Each iterator has an internal buffer (in the example its an i32) and “next” lends a reference to the consumer. I have put the code in the playground here: http://is.gd/RE3K7q


#18

You’re leaving out adapter methods (e.g., map). Without them, the abstraction is unwieldy and barely usable. For example, If I want to take a stream of &T and create a stream of (u32, &T), then that should totally be possible. But your trait definition precludes this by fixing the return type of next to be &U.


#19

A small modification allows any type to be paired with the buffer (which could be a struct or tuple for example):

pub trait Streamer {
    type Buffer;
    type Item;
    fn next<'a>(&'a mut self) -> Option<(Self::Item, &'a Self::Buffer)>;
}

struct StreamSource {
    counter : i32
}

impl Streamer for StreamSource {
    type Buffer = i32;
    type Item = ();
    fn next<'b>(&'b mut self) -> Option<(Self::Item, &'b Self::Buffer)> {
        print!("[generate] ");
        self.counter += 1;
        Some(((), &self.counter))
    }
}

fn stream_sink<S>(mut s : S)
where S : Streamer, S::Buffer : std::fmt::Display, S::Item : std::fmt::Display {
    for _ in 0..10 {
        match s.next() {
            Some((x, y)) => println!("{} {}", x, y),
            None => break
        }
    }
}

fn main() {
    struct StreamAdd<S> where S : Streamer {
        input : S,
        add : S::Buffer,
    }
    impl<S> Streamer for StreamAdd<S>
    where S : Streamer, for<'a> &'a <S as Streamer>::Buffer : std::ops::Add<Output = S::Buffer> {
        type Item = S::Buffer;
        type Buffer = S::Buffer;
        fn next<'a>(&'a mut self) -> Option<(Self::Item, &'a Self::Buffer)> {
            print!("[filter] ");
            match self.input.next() {
                Some((_, y)) => {
                    Some((y + &self.add, y))
                },
                None => None
            }
        }
    }
    stream_sink(StreamAdd{input: StreamSource{counter : 0}, add : 10});
}

If you consider the HKT suggested for the value returned from “next” Option<S::Item<'a>> it seems to me that this type must always forward the buffer, as you cannot ignore a lifetime parameter, so “S::Item” must include the buffer reference. On drawback of the above code is that you have to pass “()” if you have nothing other than the buffer to output from the stream filter. Playground link: http://is.gd/S5ctuO


#20

No, it doesn’t. 'static could be used in the return type since 'static is a subtype of all other lifetimes.
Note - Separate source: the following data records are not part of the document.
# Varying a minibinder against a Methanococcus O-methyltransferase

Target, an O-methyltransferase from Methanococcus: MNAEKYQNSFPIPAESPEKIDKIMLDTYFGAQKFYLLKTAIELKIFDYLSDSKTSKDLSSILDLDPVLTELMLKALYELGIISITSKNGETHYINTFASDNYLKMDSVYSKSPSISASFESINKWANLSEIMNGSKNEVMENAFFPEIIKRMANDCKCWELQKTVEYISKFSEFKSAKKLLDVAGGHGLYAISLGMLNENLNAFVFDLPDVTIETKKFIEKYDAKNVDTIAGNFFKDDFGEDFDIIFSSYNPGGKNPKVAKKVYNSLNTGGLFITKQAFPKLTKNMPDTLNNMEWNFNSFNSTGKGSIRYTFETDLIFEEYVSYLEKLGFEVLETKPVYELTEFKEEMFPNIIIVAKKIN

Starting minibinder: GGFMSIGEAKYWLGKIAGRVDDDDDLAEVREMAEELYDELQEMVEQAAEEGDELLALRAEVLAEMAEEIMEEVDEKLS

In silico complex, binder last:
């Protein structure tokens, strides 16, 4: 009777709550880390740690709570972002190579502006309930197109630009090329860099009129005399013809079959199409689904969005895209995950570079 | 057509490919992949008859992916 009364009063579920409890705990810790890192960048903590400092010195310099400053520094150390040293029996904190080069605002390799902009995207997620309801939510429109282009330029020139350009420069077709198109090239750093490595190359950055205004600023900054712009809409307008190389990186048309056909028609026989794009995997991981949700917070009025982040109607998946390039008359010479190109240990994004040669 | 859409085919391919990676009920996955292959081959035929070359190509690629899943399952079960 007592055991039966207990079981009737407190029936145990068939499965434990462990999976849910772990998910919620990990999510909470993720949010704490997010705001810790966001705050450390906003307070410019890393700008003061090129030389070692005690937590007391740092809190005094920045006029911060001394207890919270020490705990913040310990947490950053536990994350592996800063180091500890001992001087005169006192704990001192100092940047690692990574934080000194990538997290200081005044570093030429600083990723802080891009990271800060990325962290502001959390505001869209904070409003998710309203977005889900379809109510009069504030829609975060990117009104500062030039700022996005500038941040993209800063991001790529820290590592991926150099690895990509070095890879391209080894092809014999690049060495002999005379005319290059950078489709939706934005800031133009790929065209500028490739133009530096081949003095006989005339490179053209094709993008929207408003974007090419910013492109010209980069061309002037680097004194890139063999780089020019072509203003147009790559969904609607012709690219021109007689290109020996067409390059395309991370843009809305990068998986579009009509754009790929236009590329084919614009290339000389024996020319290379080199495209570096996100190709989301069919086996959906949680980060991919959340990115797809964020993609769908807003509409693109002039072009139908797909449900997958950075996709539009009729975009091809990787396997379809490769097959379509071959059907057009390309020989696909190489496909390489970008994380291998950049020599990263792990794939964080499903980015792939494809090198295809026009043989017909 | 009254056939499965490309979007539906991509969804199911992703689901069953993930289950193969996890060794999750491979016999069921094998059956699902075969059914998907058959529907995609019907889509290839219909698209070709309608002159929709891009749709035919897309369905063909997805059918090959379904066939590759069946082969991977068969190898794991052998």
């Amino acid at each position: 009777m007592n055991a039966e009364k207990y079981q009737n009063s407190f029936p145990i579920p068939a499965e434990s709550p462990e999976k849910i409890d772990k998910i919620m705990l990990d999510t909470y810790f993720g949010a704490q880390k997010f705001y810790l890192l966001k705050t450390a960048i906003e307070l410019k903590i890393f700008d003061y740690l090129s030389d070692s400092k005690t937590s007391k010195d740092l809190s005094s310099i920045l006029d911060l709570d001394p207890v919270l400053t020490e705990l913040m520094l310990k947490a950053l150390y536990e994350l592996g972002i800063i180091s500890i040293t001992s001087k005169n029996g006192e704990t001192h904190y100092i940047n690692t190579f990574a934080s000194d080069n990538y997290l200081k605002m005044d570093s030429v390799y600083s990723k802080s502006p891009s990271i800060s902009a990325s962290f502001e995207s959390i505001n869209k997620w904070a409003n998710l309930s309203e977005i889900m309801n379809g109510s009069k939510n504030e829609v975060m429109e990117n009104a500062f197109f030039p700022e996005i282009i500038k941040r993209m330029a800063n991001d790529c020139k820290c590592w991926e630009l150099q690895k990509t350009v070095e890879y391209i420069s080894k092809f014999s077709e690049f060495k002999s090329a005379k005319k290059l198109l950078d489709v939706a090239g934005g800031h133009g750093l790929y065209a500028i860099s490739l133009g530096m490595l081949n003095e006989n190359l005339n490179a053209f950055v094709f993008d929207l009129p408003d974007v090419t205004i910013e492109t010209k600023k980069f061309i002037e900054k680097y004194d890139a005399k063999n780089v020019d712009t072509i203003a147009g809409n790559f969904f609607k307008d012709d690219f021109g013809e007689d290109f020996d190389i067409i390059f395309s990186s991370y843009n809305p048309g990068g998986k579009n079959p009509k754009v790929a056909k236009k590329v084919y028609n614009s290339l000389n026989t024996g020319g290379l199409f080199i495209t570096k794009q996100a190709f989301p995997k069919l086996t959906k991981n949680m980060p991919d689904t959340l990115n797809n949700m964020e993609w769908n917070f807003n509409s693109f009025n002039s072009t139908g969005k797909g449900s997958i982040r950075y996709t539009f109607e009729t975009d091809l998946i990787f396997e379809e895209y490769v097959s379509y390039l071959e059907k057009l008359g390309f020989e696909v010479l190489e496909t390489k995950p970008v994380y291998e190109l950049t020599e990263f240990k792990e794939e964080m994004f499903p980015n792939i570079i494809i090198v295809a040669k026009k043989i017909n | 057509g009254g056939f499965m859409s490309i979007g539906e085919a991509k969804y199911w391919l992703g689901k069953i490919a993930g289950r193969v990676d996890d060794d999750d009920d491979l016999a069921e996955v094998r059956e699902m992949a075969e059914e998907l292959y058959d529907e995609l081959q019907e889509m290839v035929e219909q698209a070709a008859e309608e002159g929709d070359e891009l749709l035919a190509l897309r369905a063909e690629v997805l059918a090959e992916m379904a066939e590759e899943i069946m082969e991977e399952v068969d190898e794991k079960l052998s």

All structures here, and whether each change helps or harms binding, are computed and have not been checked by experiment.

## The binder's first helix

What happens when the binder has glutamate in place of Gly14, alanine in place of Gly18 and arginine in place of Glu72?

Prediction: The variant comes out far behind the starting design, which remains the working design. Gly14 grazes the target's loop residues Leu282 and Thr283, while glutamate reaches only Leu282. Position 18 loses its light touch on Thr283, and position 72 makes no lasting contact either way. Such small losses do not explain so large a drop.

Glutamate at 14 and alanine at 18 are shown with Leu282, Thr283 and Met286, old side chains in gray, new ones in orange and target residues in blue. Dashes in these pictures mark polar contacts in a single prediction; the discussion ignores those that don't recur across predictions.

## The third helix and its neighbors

I’m familiar with the work arounds to this problem, and we’re falling into precisely the trap I warned about: we’re getting into the weeds. My current understanding is that we can’t have a streaming abstraction like I outlined with similar ergonomics as Iterator, and this is specifically because we lack HKT.

I also note that this isn’t necessarily me arguing in favor of HKT either. Just pointing out one place where I miss it.